━━ Study material

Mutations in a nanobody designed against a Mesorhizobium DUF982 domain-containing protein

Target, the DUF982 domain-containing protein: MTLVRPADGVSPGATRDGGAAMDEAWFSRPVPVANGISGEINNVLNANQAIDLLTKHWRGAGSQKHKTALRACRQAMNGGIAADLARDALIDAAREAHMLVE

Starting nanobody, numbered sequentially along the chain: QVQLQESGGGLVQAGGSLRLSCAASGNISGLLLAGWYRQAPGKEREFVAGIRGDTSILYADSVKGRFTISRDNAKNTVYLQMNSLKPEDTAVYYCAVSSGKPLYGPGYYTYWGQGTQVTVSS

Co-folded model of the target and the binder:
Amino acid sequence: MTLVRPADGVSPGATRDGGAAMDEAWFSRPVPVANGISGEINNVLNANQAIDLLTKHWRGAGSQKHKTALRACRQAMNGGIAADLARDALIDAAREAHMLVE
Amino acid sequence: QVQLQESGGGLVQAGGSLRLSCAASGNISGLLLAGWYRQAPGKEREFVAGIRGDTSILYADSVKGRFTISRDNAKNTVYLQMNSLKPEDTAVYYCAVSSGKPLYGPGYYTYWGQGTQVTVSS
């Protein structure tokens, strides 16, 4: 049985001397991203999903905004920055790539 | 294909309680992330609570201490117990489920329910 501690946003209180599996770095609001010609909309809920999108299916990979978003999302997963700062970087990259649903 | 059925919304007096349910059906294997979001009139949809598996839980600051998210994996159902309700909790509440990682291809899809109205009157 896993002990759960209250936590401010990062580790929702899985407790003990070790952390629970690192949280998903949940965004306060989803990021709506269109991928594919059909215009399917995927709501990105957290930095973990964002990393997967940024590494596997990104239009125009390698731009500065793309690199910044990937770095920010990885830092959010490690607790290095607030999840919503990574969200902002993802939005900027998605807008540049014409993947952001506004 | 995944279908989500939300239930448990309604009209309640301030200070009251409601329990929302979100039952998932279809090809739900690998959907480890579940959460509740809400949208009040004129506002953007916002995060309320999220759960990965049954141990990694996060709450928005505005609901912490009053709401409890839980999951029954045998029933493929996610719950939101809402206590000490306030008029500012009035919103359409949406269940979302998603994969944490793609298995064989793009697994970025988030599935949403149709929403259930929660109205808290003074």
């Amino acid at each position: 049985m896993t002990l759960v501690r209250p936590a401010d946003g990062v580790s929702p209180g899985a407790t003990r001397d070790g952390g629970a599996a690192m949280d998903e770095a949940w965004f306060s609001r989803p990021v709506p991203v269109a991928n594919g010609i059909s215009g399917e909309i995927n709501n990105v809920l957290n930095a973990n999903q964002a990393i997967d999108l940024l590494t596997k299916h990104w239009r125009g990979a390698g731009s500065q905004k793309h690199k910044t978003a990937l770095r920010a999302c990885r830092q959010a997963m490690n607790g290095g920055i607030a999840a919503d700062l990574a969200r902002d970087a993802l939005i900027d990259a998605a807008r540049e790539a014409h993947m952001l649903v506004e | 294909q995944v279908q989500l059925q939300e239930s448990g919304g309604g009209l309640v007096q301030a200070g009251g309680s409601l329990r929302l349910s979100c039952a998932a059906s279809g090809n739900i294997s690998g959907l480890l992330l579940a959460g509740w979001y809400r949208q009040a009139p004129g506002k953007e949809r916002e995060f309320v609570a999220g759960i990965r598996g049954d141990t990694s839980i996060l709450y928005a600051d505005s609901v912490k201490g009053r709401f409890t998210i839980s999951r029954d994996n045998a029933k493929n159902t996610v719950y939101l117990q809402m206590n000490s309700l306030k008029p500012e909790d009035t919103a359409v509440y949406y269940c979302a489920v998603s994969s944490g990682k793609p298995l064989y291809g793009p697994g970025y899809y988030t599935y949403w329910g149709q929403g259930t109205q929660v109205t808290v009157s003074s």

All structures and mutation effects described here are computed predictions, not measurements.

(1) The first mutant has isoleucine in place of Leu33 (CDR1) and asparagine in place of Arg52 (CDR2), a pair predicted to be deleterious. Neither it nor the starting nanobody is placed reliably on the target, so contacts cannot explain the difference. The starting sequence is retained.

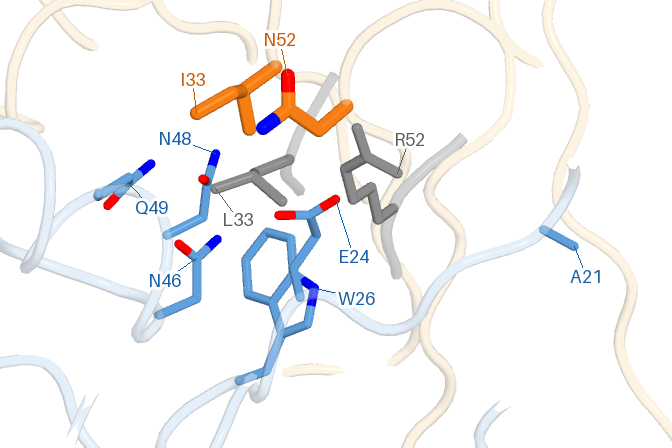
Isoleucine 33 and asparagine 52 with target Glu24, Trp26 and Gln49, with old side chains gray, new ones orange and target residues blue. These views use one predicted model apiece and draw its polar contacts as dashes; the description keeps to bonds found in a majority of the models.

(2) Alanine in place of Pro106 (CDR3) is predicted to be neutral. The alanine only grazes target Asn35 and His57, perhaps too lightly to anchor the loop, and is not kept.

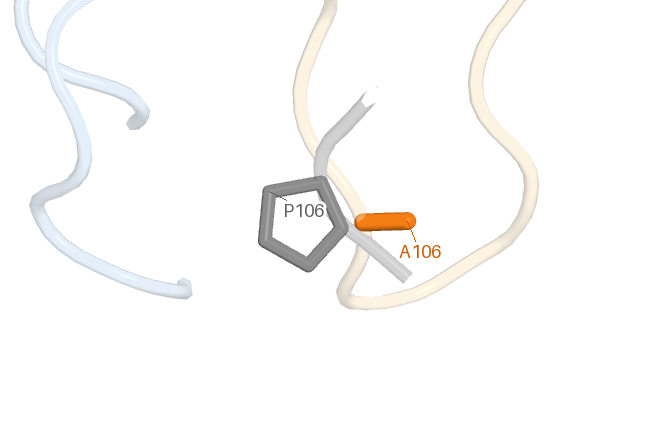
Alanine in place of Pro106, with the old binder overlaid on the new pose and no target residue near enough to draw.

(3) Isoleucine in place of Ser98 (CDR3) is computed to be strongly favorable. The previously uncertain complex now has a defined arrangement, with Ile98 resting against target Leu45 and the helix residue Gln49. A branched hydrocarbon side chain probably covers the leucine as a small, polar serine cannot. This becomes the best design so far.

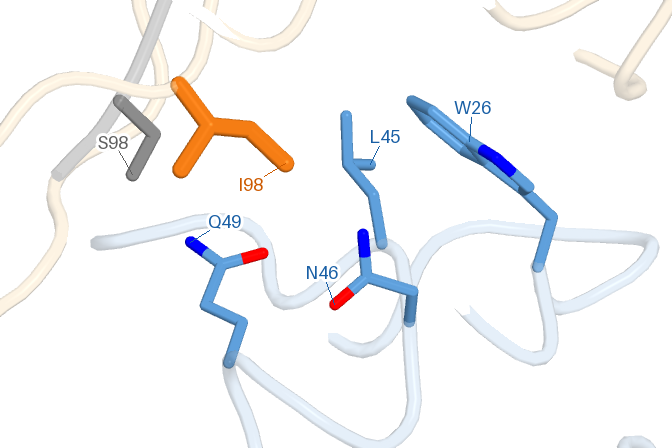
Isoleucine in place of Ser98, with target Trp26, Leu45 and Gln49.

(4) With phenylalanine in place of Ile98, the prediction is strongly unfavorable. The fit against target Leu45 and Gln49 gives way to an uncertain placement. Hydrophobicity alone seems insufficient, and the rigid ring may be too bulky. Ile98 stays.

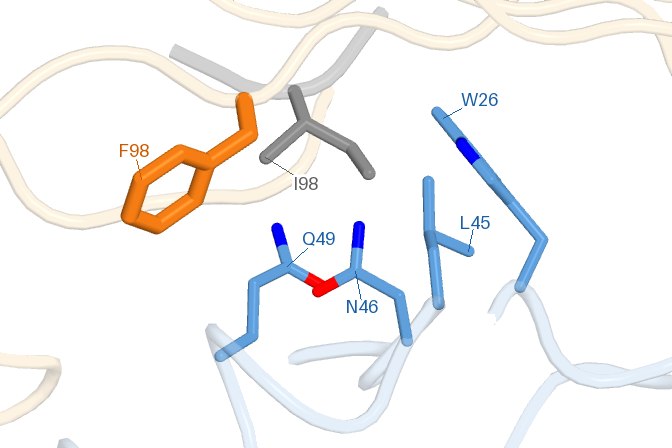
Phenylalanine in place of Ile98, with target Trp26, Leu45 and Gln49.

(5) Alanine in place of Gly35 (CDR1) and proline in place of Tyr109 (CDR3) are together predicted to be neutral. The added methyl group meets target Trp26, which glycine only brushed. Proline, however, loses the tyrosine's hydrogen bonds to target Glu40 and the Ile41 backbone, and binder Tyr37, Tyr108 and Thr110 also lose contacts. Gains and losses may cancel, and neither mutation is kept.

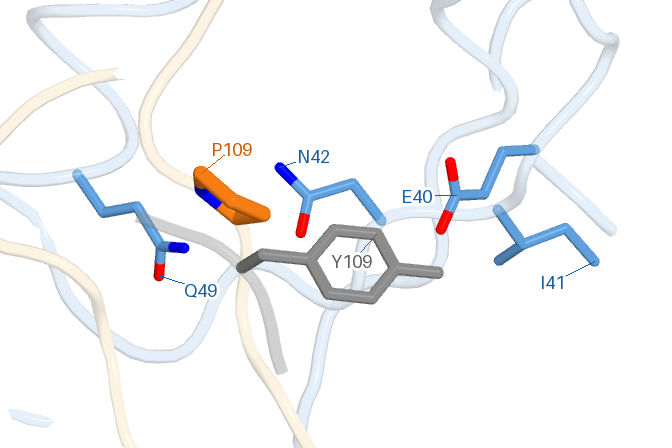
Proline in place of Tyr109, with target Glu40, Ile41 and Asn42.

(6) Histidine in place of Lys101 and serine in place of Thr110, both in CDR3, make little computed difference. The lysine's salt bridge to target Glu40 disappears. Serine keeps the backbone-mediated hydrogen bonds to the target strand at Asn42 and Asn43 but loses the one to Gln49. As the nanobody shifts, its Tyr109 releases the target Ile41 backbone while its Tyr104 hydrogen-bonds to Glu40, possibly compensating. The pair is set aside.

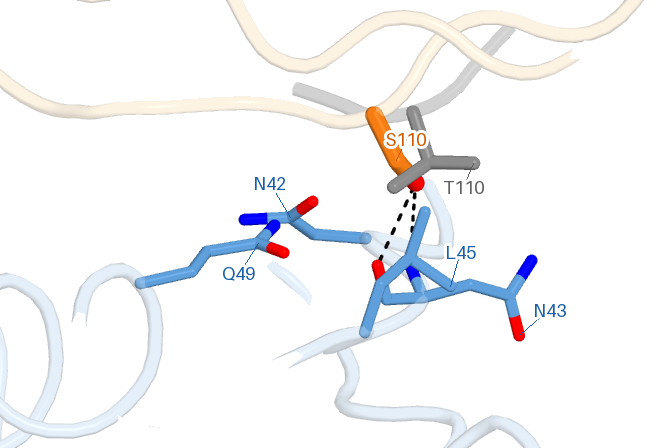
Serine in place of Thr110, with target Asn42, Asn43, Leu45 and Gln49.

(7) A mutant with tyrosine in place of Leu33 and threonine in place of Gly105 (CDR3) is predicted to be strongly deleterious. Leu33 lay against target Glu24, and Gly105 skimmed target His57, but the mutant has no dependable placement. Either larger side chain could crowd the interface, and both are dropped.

━━━━

-- Task brief --
Wherever a line of the data holds "mutant", copy that line.

-- Completed task --
(1) The first mutant has isoleucine in place of Leu33 (CDR1) and asparagine in place of Arg52 (CDR2), a pair predicted to be deleterious. Neither it nor the starting nanobody is placed reliably on the target, so contacts cannot explain the difference. The starting sequence is retained.
(7) A mutant with tyrosine in place of Leu33 and threonine in place of Gly105 (CDR3) is predicted to be strongly deleterious. Leu33 lay against target Glu24, and Gly105 skimmed target His57, but the mutant has no dependable placement. Either larger side chain could crowd the interface, and both are dropped.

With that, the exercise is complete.